DATA EXTRACTS section start

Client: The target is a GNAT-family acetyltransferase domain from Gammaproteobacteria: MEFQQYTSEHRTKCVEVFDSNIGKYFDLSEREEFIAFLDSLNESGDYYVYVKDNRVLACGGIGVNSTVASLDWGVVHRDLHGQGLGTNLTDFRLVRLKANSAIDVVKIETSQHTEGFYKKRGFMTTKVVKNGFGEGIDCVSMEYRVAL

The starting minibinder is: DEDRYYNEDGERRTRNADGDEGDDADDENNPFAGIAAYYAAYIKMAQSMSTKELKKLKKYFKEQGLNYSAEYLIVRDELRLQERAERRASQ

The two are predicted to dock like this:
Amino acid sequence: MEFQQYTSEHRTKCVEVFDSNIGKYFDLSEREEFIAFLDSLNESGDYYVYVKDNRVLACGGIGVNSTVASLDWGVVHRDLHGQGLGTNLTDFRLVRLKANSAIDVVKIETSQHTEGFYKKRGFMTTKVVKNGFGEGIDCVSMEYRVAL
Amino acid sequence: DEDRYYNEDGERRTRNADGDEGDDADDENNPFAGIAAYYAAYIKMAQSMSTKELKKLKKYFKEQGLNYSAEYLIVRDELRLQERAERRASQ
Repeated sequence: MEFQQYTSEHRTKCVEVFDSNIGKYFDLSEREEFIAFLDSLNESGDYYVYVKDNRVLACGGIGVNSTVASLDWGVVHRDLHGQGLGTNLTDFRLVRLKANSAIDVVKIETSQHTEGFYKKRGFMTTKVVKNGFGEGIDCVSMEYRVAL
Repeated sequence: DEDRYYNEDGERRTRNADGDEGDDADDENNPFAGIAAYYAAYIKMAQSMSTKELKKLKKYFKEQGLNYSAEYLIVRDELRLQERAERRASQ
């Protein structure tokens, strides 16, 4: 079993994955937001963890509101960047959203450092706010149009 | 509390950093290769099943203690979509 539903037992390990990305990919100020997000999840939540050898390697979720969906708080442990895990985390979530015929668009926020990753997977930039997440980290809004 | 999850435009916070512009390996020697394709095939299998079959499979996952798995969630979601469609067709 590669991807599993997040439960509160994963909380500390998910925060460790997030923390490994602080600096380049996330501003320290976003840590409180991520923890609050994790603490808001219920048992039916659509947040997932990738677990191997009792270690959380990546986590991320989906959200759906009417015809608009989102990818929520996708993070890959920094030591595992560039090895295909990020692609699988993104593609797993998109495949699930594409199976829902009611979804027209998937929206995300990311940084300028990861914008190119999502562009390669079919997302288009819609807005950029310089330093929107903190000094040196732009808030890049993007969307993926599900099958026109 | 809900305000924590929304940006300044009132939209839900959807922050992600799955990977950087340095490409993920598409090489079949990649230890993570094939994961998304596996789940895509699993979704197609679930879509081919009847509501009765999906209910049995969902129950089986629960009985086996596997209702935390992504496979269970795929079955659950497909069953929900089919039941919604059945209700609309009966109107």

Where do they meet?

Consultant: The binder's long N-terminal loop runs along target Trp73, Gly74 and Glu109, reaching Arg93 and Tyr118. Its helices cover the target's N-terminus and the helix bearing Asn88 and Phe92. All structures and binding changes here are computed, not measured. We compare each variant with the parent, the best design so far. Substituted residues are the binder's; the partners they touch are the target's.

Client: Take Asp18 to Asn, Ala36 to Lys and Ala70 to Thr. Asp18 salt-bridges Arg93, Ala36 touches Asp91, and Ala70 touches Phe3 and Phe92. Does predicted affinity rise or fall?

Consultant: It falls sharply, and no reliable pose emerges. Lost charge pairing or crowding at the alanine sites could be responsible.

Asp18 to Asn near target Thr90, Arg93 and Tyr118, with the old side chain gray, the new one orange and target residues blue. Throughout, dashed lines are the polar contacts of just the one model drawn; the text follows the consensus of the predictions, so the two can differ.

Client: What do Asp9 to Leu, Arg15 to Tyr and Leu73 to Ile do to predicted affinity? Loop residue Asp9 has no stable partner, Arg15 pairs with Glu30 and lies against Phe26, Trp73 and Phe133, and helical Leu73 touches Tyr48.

DATA EXTRACTS section end

### [ABOUT THIS EXERCISE]
Search the data above for the word "Client" and report how many lines contain it, with nothing further.

### [RESPONSE FOR THIS EXERCISE]
3